Does anyone do this? On a scale from 1 to 10 how unethical is it, or is it just in a grey area?


Jobadvisor

This is a classic "optimization" vs. "integrity" dilemma. To be blunt: plenty of people do this, but in the world of Mechanical Engineering (ME), the risk profile is different than in something like General Sales.

Here is the breakdown of the ethics, the logistics, and the "getting caught" factor.

The Ethics Scale: 3/10 (Mostly Grey)

On the "Ethical Scale of Career Sins," this is fairly low.

  • Why it’s low: You aren't lying about your skills, your degree, or what you did. You actually performed work at those sites.

  • The "Grey" Part: You are technically misrepresenting your tax home. However, since you intend to move there and work on-site, you aren't trying to scam a COLA (Cost of Living Adjustment) for a remote role. You’re just trying to anchor your salary negotiations to a higher baseline.


The Practical Risk: 7/10 (The "Background Check" Trap)

This is where the plan gets shaky. Unlike a "soft" skill job, ME roles often involve rigorous background checks (The Work Number, Equifax, etc.).

  1. Payroll Records: Most large companies use automated systems for background checks.
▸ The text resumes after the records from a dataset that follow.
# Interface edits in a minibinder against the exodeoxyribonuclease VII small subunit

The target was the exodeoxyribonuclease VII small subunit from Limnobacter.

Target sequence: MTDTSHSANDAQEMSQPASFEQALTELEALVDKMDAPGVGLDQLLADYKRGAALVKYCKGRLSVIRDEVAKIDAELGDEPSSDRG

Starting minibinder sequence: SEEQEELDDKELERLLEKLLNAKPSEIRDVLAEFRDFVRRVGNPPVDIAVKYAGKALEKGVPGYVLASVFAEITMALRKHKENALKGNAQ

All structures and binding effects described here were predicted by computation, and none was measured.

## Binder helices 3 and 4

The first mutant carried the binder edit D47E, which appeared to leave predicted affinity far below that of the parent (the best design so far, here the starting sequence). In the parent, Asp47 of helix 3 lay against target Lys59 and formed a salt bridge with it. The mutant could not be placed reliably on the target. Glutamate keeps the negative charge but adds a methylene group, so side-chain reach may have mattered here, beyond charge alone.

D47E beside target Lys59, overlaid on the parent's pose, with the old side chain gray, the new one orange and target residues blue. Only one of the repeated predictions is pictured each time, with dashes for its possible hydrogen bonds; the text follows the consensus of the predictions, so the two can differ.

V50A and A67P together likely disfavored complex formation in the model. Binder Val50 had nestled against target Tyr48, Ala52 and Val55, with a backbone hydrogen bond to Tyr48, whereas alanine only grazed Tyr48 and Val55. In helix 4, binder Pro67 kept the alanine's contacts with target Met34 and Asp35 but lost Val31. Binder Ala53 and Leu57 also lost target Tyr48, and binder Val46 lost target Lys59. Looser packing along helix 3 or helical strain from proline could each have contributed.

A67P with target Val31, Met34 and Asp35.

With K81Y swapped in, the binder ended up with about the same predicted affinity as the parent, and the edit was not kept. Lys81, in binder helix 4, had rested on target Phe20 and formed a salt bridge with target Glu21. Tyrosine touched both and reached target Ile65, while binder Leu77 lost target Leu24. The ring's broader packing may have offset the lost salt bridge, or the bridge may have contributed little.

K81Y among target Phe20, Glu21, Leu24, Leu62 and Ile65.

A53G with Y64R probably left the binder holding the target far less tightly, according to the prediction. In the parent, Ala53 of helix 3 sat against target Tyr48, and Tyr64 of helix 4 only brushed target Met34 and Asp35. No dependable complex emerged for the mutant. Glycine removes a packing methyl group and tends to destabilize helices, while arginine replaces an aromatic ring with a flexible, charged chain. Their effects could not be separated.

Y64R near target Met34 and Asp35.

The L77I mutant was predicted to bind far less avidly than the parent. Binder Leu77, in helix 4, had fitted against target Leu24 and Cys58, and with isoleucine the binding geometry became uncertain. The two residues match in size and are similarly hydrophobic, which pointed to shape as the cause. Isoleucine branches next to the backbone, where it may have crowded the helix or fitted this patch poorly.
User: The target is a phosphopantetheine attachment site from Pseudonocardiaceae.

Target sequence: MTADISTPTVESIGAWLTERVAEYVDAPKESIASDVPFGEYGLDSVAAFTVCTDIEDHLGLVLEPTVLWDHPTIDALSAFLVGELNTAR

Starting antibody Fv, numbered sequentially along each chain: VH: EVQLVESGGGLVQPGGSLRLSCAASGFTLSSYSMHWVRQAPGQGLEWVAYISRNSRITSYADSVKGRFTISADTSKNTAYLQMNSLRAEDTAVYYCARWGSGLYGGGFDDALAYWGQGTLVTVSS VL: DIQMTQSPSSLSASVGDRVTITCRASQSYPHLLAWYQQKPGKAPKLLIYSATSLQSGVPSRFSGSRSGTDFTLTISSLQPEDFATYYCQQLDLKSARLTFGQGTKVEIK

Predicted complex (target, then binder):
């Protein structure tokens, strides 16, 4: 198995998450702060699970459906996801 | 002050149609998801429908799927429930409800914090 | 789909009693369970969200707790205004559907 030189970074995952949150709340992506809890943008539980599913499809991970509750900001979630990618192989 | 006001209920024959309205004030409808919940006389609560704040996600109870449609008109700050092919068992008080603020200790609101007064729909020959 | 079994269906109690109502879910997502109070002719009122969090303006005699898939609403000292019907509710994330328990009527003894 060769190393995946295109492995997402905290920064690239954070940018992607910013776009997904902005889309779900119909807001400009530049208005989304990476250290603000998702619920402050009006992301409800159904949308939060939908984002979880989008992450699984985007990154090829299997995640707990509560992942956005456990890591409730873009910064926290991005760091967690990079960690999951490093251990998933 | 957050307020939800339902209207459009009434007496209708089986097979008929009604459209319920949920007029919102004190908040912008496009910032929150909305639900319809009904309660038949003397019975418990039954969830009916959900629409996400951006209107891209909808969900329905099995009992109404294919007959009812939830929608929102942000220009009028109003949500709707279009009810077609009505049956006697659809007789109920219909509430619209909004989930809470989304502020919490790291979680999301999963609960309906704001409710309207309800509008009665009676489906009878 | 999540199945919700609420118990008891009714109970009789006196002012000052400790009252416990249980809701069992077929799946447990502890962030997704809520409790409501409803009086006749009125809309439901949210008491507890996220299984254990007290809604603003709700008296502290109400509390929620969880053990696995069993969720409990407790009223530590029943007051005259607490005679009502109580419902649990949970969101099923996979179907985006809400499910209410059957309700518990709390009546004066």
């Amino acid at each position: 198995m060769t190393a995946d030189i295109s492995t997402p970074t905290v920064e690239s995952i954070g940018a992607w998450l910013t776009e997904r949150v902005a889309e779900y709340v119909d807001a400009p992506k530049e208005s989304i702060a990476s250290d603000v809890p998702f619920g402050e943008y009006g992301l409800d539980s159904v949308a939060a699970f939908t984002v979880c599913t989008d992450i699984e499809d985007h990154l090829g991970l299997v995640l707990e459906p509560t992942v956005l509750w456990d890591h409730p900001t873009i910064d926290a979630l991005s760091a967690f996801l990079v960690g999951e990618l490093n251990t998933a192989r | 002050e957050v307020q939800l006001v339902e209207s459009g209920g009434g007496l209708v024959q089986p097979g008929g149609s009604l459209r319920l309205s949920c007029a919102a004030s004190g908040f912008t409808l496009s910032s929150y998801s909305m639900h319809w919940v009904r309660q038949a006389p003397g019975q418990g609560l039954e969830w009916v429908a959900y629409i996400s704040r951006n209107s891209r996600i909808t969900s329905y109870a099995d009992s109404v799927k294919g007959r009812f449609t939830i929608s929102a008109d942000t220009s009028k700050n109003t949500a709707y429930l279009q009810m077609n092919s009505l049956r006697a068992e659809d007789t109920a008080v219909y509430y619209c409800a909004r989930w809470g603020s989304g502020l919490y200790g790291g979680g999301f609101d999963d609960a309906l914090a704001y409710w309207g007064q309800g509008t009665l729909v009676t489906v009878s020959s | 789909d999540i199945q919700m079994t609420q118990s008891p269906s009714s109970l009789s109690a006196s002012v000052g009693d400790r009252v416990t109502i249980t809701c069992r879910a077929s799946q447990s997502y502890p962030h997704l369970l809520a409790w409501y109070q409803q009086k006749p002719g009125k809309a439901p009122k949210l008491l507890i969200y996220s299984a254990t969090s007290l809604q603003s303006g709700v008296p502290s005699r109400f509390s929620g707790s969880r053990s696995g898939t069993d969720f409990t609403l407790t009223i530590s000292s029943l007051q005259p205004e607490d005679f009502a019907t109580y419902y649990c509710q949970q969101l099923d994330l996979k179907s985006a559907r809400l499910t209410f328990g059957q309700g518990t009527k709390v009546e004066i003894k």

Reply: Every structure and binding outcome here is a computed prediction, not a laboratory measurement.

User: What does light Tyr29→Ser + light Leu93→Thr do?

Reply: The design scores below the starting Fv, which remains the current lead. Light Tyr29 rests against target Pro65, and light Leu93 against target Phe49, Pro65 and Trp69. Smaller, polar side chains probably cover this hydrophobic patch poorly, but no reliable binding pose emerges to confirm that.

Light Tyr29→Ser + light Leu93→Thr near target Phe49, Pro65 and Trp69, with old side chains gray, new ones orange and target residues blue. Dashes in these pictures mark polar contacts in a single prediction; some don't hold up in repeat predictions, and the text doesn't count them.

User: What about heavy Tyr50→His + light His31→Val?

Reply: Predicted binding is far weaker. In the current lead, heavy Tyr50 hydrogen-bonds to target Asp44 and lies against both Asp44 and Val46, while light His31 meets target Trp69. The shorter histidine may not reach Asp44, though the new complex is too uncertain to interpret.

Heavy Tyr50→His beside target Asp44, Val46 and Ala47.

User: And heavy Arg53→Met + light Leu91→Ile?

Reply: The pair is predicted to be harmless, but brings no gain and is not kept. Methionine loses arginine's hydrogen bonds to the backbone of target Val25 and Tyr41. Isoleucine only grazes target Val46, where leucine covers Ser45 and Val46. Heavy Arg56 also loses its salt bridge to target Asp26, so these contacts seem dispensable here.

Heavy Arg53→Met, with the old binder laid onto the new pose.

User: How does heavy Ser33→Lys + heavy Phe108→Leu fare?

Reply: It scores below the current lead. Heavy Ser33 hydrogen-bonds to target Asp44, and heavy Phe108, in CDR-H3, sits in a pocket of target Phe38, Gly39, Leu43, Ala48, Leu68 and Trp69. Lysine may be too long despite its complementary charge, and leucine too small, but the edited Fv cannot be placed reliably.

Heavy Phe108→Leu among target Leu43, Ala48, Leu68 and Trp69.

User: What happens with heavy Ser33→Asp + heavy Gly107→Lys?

When a 3rd party (like Sterling or First Advantage) verifies your employment, they see where your taxes were withheld. If your W-2s say "Oklahoma" but your resume says "Dallas," it flags as a discrepancy.

  2. The "Worksite" Defense: If flagged, you can say, "I was assigned to the Dallas project/office during that tenure." Since you were on-site frequently, it’s a defensible pivot, but it puts you on the defensive early in the hiring process.


The "Smarter" Way to Get the Dallas/Atlanta Pay

Instead of changing the header of the job location, which is a data point that can be disproven, change the context of your experience.

  • Use "Regional" Titles: Instead of Mechanical Engineer - [Small Town], use Mechanical Engineer - [Company Name] (Southeast/Texas Region). This is 100% true since you worked those sites.

  • Focus on the Market, Not Your History: When they ask for your current salary, don't give it. If you are moving to Dallas, say:

    "I am currently transitioning to the Dallas market. Based on my 10 years of ME experience and the current market rates for this metro area, I am looking for a range of $[X] to $[Y]."

  • The Relocation Angle: If you list a Dallas address on your resume (use a friend's or a PO Box if you have to), they will view you as a "Local Hire" and benchmark you against Dallas salaries automatically.

The Verdict

If you put "Dallas" as your primary location and the background check shows you lived 500 miles away for 5 years, it looks like a "lie of intent." If you list the company and highlight your "extensive on-site project lead experience in Dallas/Atlanta," you achieve the same salary anchoring without the risk of failing a background check.